Schumer’s remarks came in response to Senate Majority Leader Mitch McConnell’s (R-Ky.) statement earlier this week that Congress needs to “take a pause” before passing more pandemic relief legislation.
Congress has passed nearly $3 trillion in aid over the past two months.
Schumer on Thursday said the fiscally cautious approach now being taken by Republicans like McConnell and House Minority Leader Kevin McCarthy (Calif.) reminded him of former President Hoover’s response to the 1929 stock market crash and the onset of the Great Depression.
“The people like McConnell and McCarthy and even [President] Trump who say, ‘Let’s wait and do nothing,’ well, they remind me of the old Herbert Hoovers. We had the Great Depression — Hoover said let’s just wait it out. It got worse and worse,” Schumer said.
Hoover famously, and wrongly, predicted a rapid economic recovery in 1930. Instead, the Great Depression lasted until 1939.
Schumer said the better course of action is to follow in the footsteps of former President Franklin Roosevelt, who oversaw the largest expansion of the federal government and is credited by many historians with helping to end the Great Depression.
Schumer noted that Congress has appropriated nearly $500 billion to set up a Treasury Department-Federal Reserve credit-lending facility with more than $4 trillion in firepower so that financial markets would not crash.
“We’ve got to have the same focus, even a stronger focus on the people — the working people, the average people who are suffering as well. We need the same kind of big, bold, tough action,” he said. “We need action here to help average folks. We’ve done some in the House and Senate, we need to do a lot more.”
The $2.2 trillion CARES Act signed into law March 27 substantially beefed up unemployment benefits by adding a $600-a-week federal bonus to workers’ state unemployment benefits, in some states boosting jobless benefits above the average hourly wage.

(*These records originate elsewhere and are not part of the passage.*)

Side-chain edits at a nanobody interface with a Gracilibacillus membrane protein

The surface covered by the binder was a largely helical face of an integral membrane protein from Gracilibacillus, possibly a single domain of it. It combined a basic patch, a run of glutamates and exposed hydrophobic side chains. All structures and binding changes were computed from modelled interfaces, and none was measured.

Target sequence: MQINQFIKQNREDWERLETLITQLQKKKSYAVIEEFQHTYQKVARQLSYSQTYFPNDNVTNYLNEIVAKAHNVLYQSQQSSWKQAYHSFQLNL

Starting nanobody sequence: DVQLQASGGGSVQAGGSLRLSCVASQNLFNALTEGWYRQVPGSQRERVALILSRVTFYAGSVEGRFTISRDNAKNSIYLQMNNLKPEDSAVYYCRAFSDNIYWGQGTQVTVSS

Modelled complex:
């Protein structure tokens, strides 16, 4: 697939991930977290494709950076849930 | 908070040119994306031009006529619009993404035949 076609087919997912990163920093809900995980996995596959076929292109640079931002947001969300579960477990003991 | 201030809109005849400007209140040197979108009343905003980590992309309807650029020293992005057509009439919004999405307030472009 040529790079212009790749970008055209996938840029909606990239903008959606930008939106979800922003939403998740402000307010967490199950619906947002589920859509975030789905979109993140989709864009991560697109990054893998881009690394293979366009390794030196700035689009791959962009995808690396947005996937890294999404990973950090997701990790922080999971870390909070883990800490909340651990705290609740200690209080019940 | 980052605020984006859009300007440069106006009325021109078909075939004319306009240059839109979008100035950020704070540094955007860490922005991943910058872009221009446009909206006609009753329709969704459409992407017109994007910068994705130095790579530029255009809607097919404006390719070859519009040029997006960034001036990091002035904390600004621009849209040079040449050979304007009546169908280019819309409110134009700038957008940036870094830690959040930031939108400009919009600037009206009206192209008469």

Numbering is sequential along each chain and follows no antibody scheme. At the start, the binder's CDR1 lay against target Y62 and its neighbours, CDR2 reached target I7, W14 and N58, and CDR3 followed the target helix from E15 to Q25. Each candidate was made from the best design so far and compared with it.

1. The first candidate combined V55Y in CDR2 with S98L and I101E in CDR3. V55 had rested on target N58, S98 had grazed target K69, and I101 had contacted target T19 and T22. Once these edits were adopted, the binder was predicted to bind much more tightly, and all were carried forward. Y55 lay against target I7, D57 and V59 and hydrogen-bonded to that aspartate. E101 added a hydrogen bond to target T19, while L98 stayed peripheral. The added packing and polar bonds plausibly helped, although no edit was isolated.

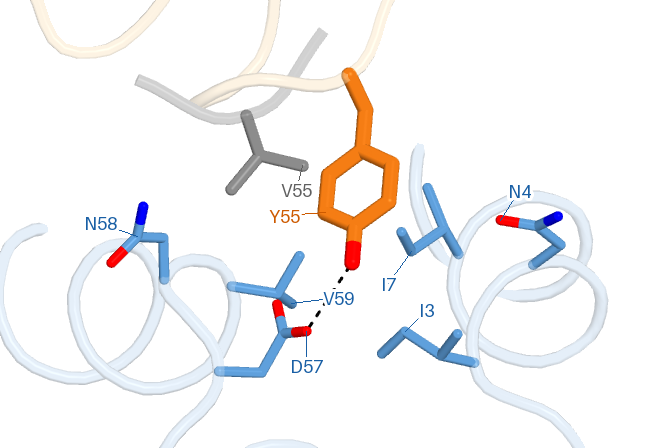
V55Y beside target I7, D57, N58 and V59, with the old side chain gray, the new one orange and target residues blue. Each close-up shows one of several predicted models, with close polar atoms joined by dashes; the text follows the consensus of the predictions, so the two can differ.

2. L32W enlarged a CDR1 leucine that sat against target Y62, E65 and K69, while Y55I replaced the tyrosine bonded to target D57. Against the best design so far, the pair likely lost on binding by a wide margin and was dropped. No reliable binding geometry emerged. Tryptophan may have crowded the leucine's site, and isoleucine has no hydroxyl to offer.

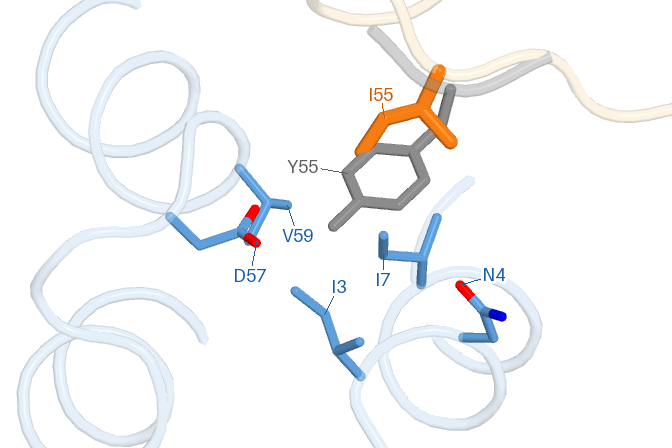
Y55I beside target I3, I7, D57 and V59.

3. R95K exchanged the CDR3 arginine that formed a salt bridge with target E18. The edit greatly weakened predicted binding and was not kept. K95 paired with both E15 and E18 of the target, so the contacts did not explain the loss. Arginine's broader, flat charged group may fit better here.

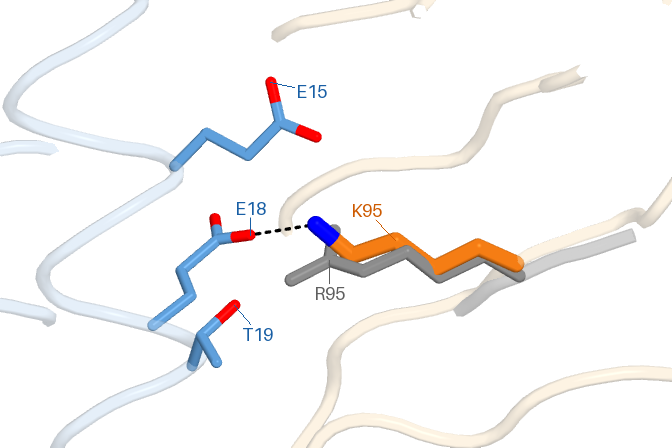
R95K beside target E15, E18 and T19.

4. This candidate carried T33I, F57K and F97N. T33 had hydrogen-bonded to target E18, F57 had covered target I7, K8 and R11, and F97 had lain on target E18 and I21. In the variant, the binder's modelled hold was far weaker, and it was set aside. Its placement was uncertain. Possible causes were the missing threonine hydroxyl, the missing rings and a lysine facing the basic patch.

Democrats want to take other steps such as providing hazard pay to essential workers and disbursing hundreds of billions of dollars more to state and local governments to cover salaries for police, firefighters, teachers and sanitation workers.
Nearly 3.2 million Americans filed first-time unemployment claims last week, bringing the past seven-week total of claims to 33.5 million, according to the Labor Department.
Despite the new jobless figures, which were reported Thursday morning, the Dow Jones Industrial Average, the S&P 500,and the NASDAQ were all up more than 1 percent in trading for the day.